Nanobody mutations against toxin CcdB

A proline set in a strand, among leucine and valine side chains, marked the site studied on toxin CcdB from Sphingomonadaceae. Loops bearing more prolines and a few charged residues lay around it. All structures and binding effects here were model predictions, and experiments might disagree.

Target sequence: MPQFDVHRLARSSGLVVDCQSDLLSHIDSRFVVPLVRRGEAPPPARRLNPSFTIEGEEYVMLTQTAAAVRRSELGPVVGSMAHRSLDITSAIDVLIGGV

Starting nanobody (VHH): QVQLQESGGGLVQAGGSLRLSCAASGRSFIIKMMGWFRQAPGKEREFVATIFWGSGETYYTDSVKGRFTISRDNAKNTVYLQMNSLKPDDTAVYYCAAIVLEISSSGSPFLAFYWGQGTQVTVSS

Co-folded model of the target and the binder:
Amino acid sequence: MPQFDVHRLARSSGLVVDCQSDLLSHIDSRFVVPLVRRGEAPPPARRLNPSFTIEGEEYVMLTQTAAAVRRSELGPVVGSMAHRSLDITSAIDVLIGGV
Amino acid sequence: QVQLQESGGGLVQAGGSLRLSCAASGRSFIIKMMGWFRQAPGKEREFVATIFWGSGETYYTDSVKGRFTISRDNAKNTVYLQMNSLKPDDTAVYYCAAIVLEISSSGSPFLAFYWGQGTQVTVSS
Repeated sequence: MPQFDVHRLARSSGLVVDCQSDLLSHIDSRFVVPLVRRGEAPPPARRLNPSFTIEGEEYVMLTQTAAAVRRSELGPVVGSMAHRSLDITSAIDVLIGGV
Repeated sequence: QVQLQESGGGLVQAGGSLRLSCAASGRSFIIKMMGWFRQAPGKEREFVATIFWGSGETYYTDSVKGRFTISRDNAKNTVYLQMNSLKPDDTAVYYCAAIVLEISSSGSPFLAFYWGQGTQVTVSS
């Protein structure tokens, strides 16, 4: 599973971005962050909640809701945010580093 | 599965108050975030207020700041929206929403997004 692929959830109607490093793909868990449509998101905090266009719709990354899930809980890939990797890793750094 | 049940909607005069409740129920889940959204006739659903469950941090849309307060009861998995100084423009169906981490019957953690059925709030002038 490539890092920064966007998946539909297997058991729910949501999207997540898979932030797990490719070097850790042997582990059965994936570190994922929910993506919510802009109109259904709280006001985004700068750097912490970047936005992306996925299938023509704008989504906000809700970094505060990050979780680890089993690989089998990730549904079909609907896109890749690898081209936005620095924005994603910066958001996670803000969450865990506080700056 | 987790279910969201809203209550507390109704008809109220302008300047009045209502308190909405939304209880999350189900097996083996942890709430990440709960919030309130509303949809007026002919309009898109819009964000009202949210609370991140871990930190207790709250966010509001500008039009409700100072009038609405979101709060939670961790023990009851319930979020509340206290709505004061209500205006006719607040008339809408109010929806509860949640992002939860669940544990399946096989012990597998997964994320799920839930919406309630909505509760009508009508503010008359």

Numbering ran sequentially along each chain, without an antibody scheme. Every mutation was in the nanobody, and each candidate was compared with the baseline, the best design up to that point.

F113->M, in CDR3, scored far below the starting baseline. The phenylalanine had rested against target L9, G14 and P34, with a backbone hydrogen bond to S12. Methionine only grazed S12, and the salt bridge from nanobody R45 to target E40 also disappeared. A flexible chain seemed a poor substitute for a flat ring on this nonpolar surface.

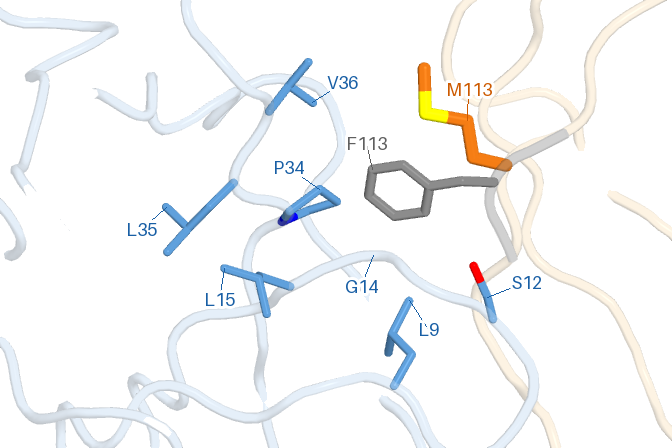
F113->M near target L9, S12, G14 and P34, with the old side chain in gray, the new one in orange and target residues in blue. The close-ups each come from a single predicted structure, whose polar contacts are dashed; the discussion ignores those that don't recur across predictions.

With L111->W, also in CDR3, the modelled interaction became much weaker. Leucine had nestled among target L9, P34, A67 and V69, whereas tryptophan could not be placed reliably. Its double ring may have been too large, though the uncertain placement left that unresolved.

Exercise »
If a line in the records above holds the string "side", copy it.

Final answer »
A proline set in a strand, among leucine and valine side chains, marked the site studied on toxin CcdB from Sphingomonadaceae. Loops bearing more prolines and a few charged residues lay around it. All structures and binding effects here were model predictions, and experiments might disagree.
F113->M near target L9, S12, G14 and P34, with the old side chain in gray, the new one in orange and target residues in blue. The close-ups each come from a single predicted structure, whose polar contacts are dashed; the discussion ignores those that don't recur across predictions.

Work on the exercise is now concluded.